> [RECORD EXCERPTS]:
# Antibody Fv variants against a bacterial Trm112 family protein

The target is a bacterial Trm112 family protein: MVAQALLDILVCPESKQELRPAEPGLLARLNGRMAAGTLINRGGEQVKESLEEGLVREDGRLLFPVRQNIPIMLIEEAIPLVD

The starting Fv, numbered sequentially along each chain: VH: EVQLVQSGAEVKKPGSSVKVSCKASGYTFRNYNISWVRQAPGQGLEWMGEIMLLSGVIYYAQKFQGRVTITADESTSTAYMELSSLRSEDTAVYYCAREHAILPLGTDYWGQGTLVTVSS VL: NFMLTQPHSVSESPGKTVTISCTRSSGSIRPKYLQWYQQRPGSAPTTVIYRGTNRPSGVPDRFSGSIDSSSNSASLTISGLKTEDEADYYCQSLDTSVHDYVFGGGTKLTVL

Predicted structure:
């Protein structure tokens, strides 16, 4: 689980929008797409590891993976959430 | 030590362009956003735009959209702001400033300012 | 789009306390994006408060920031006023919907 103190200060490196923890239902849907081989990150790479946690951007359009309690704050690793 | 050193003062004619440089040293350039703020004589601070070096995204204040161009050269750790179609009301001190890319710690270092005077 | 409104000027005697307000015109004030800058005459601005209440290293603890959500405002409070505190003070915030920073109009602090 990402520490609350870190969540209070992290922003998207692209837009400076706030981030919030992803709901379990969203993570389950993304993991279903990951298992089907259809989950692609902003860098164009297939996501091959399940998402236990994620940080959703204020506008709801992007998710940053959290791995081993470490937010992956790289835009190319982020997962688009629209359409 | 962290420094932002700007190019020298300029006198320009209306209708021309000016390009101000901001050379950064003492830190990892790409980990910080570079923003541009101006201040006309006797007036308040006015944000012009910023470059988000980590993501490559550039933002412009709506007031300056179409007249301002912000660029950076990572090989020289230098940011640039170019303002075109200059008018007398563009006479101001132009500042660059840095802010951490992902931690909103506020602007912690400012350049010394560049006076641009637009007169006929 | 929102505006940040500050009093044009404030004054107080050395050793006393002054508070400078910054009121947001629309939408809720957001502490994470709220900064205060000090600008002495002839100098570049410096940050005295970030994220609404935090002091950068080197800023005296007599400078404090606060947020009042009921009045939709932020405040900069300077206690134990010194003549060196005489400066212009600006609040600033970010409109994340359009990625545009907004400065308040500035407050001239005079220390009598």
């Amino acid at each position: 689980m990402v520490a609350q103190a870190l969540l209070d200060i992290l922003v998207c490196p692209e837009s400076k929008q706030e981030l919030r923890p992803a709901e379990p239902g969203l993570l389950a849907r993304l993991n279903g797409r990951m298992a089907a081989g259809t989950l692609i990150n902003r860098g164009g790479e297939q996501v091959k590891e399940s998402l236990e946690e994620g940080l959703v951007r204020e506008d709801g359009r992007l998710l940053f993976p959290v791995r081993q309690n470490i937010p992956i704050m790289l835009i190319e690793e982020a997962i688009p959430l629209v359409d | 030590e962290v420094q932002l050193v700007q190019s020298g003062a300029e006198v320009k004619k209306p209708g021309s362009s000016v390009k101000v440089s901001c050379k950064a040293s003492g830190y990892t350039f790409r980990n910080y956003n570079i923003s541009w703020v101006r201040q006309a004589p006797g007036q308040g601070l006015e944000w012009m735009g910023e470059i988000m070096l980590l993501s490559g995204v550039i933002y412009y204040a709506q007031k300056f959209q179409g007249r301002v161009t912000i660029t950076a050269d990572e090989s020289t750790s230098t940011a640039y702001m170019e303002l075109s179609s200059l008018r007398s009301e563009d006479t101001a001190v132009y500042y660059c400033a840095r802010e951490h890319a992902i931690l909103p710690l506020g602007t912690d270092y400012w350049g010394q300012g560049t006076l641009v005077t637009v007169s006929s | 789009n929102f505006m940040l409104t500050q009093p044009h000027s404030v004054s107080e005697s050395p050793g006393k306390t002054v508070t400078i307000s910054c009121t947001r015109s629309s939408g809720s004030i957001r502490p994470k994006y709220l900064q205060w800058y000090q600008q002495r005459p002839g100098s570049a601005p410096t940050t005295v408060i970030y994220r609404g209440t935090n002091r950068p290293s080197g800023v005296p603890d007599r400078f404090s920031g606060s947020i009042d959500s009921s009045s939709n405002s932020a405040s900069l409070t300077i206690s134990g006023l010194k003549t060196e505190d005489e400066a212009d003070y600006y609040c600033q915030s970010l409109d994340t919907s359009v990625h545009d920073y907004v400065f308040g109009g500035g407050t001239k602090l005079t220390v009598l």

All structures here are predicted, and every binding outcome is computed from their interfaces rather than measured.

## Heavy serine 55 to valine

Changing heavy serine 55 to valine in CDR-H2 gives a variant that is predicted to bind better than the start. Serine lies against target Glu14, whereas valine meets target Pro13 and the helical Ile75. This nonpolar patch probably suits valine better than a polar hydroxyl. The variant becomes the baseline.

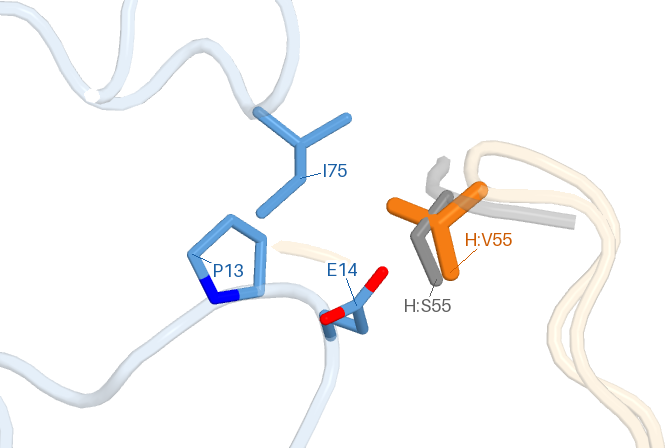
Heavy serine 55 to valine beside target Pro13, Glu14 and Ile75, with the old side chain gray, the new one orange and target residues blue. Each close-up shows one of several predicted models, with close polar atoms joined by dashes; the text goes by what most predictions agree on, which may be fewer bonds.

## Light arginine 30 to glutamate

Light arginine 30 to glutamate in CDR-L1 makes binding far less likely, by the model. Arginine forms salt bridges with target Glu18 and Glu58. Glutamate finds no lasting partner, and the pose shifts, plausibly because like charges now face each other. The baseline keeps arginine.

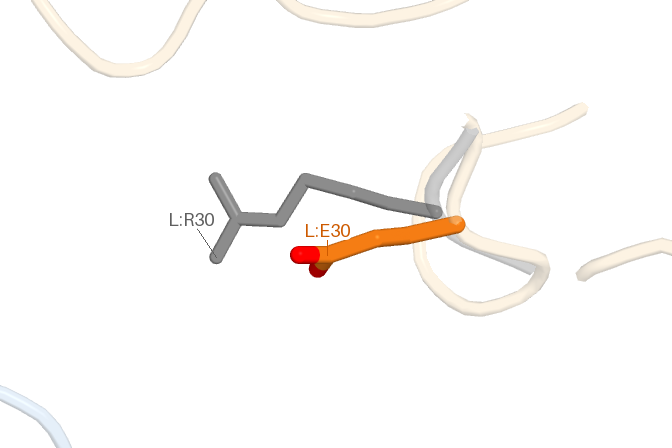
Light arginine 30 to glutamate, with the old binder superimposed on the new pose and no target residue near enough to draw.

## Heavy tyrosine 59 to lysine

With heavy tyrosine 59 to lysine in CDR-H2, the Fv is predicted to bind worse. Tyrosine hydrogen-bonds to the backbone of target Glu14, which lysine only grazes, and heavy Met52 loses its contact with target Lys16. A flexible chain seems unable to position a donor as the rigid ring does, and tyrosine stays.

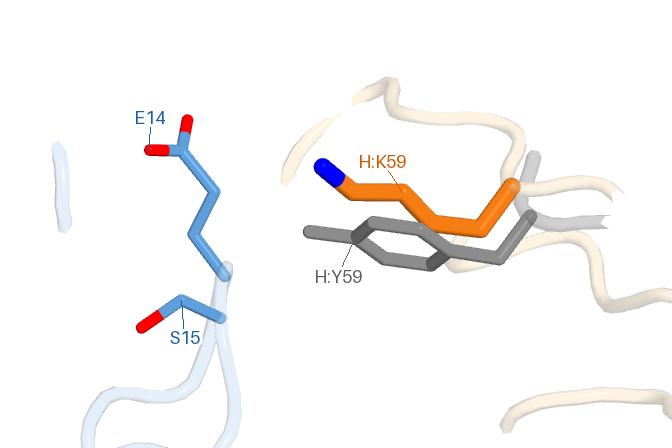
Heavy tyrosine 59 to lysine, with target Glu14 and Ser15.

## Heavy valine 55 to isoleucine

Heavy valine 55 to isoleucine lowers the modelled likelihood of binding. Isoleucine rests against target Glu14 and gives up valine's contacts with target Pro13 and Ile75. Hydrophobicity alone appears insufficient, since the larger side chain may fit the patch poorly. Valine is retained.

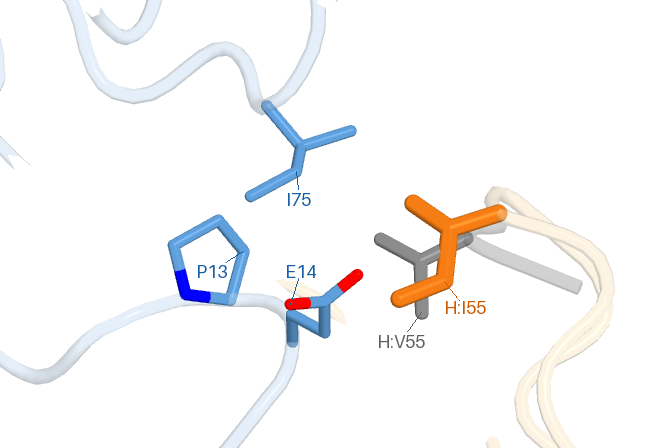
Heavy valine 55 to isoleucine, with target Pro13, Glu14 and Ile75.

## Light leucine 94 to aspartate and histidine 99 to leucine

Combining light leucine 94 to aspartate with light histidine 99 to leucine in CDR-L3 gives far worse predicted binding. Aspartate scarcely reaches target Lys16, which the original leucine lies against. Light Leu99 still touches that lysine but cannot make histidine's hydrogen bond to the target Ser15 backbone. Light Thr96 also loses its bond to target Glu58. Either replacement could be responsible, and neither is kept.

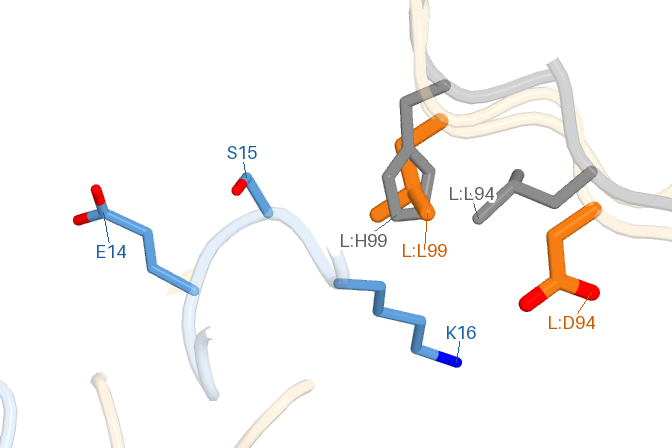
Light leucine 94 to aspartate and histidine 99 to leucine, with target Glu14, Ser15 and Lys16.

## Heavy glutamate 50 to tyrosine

==

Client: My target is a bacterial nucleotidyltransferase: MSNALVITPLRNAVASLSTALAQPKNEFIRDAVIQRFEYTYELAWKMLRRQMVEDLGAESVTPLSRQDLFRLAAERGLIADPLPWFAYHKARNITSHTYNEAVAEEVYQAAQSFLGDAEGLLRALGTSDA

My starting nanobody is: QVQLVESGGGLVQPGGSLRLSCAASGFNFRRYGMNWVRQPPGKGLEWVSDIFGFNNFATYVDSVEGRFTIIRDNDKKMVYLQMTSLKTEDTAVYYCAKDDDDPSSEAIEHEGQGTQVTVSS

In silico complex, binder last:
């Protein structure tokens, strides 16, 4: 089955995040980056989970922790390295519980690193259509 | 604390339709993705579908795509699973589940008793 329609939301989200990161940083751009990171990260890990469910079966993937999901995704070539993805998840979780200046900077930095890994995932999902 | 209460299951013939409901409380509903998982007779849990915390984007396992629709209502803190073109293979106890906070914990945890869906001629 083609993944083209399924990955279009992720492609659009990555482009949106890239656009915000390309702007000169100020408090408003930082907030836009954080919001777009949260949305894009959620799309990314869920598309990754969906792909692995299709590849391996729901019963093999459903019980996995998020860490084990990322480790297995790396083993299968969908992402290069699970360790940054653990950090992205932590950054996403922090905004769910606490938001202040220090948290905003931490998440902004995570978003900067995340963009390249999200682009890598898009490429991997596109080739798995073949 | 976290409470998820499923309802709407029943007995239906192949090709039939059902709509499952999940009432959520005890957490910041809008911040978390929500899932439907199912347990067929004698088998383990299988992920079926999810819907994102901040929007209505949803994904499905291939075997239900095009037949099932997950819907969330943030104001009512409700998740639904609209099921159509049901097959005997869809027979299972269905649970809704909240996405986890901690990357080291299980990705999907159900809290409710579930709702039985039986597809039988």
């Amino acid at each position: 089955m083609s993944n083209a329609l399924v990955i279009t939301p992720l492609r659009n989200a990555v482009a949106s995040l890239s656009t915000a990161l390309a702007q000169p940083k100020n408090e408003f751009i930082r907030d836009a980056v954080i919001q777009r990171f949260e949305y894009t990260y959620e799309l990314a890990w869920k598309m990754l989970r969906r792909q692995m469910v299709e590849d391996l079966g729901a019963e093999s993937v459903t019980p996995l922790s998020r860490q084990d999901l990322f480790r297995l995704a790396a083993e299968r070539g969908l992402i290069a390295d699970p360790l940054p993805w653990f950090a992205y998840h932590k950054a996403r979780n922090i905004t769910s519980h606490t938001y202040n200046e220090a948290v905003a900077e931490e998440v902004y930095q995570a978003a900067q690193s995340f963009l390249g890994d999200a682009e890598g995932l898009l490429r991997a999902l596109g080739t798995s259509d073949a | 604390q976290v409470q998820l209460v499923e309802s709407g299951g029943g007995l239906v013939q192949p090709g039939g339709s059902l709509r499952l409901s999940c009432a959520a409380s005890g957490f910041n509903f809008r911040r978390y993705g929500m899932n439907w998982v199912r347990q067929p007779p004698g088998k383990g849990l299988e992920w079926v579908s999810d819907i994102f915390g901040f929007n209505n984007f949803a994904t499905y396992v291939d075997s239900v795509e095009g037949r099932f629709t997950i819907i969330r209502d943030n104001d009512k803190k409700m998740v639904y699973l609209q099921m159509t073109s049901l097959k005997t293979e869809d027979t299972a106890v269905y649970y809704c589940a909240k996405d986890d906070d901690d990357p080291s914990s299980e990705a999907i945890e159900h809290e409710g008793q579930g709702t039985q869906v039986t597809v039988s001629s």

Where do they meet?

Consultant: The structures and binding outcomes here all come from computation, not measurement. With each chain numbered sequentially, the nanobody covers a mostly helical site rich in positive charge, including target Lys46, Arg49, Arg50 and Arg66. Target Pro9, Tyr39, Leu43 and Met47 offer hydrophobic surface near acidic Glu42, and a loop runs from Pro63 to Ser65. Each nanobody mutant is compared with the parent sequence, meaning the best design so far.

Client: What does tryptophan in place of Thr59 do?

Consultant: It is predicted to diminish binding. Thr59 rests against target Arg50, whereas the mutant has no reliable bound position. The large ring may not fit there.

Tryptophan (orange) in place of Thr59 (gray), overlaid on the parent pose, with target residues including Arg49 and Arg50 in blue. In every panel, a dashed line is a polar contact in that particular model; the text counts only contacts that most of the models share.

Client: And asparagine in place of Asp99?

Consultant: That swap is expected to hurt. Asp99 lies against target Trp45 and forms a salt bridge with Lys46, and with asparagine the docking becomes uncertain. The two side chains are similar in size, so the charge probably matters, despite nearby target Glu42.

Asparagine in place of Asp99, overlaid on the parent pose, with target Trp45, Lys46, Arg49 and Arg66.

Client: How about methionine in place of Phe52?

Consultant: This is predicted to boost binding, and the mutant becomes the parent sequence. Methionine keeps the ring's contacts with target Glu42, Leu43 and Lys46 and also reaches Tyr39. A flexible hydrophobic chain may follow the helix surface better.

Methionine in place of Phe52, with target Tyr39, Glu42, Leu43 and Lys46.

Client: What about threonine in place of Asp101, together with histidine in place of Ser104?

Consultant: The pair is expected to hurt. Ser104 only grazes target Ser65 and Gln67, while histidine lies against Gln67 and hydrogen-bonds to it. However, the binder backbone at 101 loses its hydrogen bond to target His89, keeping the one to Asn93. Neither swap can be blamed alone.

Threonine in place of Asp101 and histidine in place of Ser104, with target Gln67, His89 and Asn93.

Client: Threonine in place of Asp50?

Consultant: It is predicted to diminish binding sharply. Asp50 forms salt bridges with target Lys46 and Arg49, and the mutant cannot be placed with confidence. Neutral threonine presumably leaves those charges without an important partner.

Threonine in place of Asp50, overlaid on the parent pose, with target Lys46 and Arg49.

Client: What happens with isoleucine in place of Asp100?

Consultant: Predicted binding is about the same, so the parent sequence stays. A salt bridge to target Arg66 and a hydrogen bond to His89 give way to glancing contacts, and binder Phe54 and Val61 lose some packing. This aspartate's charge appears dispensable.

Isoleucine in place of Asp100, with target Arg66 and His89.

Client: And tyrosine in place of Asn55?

> [TASK ITEM]: In the entries above, find the line with "Consultant: This is" and the line with "Client: What about", then restate word for word both of them and every line between, with nothing more.

> [ANSWER TO THE PROBLEM]:
Consultant: This is predicted to boost binding, and the mutant becomes the parent sequence. Methionine keeps the ring's contacts with target Glu42, Leu43 and Lys46 and also reaches Tyr39. A flexible hydrophobic chain may follow the helix surface better.

Methionine in place of Phe52, with target Tyr39, Glu42, Leu43 and Lys46.

Client: What about threonine in place of Asp101, together with histidine in place of Ser104?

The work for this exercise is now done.